__Work instruction__
Needed from the entries below: every line that holds the word "What".

————

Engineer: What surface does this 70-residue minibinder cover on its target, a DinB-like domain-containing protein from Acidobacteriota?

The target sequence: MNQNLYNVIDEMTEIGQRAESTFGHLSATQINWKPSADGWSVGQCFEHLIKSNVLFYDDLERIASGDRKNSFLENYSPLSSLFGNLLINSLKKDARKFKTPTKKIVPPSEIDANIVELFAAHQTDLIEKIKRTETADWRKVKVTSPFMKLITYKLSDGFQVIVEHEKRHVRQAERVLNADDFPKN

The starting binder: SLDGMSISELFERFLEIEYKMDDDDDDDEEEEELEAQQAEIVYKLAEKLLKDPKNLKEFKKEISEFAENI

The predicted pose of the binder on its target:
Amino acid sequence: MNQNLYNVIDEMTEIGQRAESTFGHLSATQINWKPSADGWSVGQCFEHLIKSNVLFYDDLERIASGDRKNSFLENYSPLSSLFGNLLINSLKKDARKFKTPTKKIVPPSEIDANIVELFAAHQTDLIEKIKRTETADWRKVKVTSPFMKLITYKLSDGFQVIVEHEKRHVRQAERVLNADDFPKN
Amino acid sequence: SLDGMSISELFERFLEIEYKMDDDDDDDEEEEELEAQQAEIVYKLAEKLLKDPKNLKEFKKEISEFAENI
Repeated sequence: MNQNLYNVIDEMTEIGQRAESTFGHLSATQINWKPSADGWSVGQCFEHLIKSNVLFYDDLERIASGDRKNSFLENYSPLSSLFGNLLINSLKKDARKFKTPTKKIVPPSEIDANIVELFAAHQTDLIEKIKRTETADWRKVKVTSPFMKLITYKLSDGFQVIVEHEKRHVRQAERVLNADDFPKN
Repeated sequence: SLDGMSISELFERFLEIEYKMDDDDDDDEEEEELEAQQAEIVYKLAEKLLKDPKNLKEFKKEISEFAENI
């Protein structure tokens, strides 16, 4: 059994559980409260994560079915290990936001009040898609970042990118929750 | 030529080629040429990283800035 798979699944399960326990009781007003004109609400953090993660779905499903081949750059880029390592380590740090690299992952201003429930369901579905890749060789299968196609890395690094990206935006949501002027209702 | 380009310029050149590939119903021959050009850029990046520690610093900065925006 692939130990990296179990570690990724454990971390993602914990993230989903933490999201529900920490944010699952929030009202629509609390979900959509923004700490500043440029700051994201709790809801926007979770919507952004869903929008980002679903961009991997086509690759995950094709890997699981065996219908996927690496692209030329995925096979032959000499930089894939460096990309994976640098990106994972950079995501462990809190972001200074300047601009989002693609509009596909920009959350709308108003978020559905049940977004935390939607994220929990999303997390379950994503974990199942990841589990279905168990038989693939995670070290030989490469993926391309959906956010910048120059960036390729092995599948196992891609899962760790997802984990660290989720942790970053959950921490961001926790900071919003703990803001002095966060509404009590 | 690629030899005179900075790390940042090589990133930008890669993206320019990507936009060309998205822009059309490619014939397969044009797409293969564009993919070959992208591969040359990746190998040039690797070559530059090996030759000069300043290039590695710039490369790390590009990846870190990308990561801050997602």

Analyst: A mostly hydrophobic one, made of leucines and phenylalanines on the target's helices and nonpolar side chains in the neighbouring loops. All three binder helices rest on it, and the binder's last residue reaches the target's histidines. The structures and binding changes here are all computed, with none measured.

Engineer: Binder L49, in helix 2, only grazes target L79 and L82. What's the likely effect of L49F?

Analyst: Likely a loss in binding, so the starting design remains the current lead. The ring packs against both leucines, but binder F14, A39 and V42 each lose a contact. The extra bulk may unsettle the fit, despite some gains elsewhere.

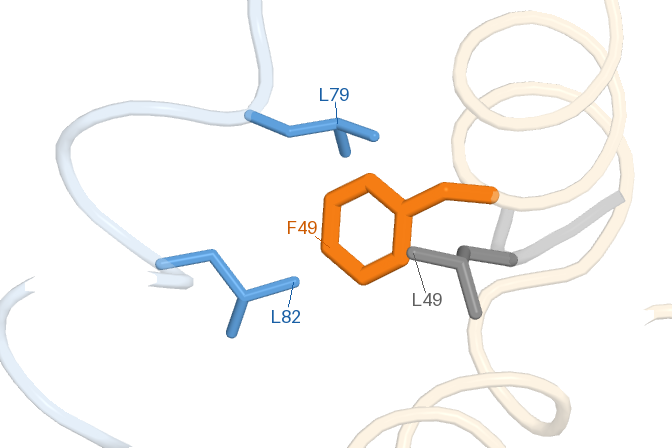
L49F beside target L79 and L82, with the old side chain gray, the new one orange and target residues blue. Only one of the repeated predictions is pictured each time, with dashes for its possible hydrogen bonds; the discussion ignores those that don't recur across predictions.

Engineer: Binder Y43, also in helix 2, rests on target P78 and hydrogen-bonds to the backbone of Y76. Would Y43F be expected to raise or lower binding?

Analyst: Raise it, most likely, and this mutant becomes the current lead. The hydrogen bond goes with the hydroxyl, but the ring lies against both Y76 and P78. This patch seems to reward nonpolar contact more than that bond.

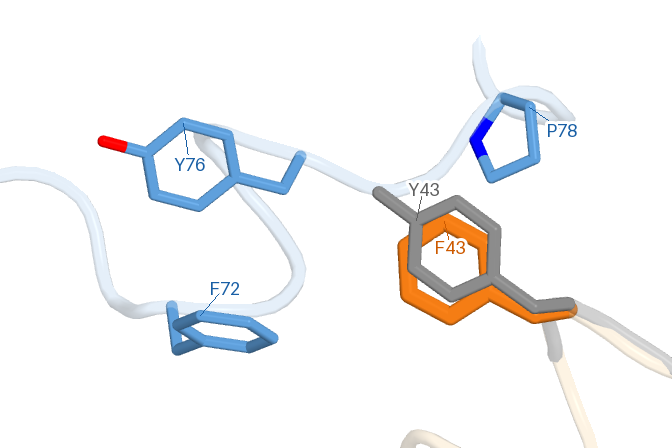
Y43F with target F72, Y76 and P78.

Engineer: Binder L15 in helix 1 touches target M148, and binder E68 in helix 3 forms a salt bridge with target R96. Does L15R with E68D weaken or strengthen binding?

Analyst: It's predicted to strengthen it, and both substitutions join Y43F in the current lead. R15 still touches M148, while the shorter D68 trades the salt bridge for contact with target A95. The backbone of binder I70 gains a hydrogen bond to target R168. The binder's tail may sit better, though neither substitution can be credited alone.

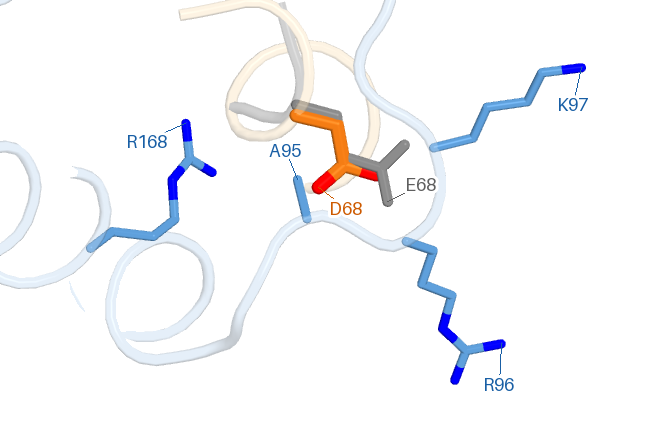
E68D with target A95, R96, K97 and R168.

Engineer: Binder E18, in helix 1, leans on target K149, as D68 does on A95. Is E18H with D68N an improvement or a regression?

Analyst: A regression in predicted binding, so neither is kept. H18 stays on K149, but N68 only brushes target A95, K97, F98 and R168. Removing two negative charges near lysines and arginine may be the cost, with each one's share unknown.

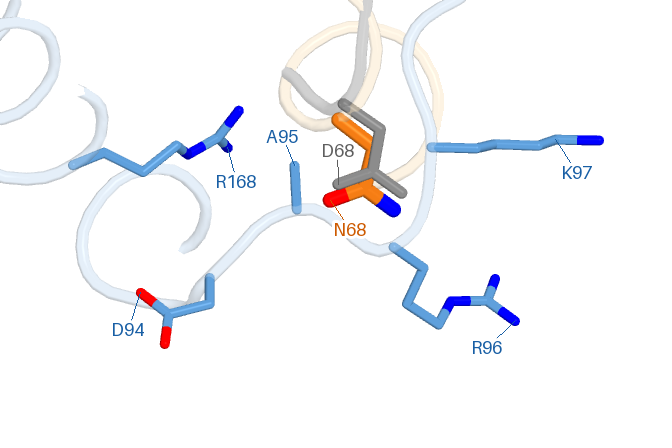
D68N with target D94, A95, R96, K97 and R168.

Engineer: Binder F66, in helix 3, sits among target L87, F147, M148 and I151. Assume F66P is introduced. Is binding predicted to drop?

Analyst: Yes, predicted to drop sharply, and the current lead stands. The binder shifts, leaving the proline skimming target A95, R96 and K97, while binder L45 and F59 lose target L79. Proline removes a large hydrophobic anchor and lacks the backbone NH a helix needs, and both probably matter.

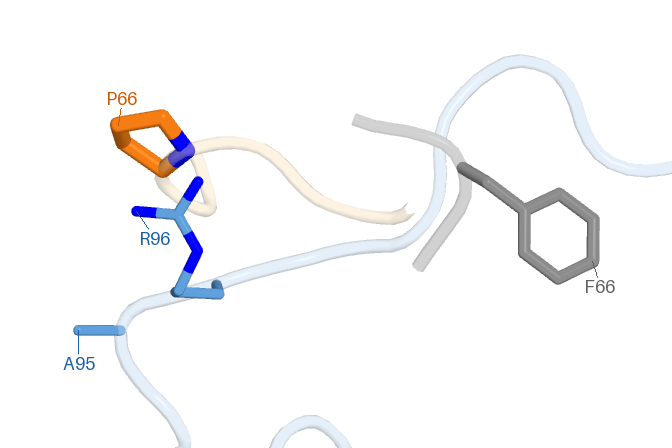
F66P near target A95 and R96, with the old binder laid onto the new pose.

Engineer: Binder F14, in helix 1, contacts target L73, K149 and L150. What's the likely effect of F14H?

————

__Answer below__
Engineer: What surface does this 70-residue minibinder cover on its target, a DinB-like domain-containing protein from Acidobacteriota?
Engineer: Binder L49, in helix 2, only grazes target L79 and L82. What's the likely effect of L49F?
Engineer: Binder F14, in helix 1, contacts target L73, K149 and L150. What's the likely effect of F14H?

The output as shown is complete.